Once we are equipped with that knowledge, we can find that Microsoft has tucked in environment variables into Azure automation runbooks that helps us resolve endpoints in the runtime that acts as proxies for authentication to the resources, using their application Id as a reference.
This is documented here, but it took me quite a lot of time and google-fu to find it because as I didn’t really understand what I was really searching for.
The solution
Using the internally accessible REST endpoint for token retrieval, a working solution can be constructed as so.

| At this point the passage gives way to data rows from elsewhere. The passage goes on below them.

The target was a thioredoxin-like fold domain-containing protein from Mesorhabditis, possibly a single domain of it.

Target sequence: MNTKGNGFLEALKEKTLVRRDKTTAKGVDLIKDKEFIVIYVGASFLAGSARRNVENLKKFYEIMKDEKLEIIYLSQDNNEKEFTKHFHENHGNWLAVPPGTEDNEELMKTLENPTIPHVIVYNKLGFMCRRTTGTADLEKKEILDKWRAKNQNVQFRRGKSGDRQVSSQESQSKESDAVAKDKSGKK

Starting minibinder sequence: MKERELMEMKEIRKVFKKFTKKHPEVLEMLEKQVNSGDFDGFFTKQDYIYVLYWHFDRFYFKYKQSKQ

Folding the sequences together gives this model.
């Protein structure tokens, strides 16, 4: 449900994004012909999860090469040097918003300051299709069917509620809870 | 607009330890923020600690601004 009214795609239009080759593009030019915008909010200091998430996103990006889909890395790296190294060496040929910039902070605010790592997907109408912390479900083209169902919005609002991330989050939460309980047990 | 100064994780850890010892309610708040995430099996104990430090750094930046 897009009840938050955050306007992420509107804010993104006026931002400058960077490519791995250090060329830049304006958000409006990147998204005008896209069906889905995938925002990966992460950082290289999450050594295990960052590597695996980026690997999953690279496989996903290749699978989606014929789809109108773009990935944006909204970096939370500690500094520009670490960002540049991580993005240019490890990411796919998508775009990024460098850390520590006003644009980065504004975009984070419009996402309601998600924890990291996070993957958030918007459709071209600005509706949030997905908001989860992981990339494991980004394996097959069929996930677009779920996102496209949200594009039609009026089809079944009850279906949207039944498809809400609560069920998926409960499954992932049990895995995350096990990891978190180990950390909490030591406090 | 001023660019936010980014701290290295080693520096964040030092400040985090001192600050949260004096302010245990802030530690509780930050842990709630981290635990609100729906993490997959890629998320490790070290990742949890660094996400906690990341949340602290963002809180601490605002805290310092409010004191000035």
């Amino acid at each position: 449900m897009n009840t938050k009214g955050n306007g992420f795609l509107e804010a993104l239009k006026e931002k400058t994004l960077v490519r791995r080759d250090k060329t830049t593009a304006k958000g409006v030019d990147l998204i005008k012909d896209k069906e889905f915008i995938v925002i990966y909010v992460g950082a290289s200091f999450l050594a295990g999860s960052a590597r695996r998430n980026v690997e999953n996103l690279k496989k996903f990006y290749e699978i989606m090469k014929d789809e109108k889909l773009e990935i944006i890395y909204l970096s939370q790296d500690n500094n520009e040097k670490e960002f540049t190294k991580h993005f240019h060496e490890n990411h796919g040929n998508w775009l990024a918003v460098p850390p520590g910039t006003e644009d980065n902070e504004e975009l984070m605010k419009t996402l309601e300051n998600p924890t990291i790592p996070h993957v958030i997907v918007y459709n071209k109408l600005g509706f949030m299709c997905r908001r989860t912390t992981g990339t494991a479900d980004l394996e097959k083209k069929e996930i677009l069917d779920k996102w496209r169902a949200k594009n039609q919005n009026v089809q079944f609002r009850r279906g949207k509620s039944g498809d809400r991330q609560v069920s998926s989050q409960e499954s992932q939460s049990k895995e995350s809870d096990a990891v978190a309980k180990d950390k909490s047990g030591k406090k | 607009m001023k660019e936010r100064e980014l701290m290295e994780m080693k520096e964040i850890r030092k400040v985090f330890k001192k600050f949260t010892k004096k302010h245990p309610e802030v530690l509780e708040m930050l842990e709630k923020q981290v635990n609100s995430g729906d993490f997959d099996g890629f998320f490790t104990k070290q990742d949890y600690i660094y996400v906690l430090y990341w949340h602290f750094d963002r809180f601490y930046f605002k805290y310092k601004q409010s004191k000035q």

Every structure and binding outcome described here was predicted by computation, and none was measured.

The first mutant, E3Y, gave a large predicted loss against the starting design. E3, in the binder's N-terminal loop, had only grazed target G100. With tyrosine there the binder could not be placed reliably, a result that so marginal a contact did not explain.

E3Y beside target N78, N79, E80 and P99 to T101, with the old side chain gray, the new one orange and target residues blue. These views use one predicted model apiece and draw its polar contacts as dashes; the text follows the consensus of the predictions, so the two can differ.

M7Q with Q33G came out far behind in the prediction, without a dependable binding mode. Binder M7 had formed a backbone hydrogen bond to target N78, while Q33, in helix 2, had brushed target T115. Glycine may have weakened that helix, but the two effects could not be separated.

$AzureFunctionUrl = "https://somefunction-somenounce.region.azurewebsites.net/api/SomeFunction"
$appid = 'cc334b87-fdbe-4996-aa3f-5bad192a18a6' # some random guid representing somefunction application id
$accessToken = Invoke-RestMethod -Method Get `
-Headers @{"X-IDENTITY-HEADER"="$env:IDENTITY_HEADER"} `
-Uri "$( $env:IDENTITY_ENDPOINT )?resource=$($appid)&api-version=2019-08-01" `
| Select-Object -ExpandProperty access_token
$headers = @{
'Content-Type' = 'application/json'
'Authorization' = "Bearer $accessToken"
}
$jsonSomeBody = @{"once"="toldme"} | ConverTo-Json
Invoke-RestMethod -Method Post -Uri $AzureFunctionUrl -Body $jsonSomeBody -ContentType 'application/json' -Headers $headers
Further reading and acknowledgements
I read this fantastic article by Rakhesh Sasidharan which helped explain to me what was going on. While their elegant solution for device flow wasn’t useful it was fun to play around with and helped me bridge the gap of my knowledge about oidc to how Azure does things.
I also came across this article by Krizzia Relente which I didn’t really parse as the solution to my problem because I read it before having a solid understanding of the problem actually was (the insight was that it is not about runbooks but about managed identities).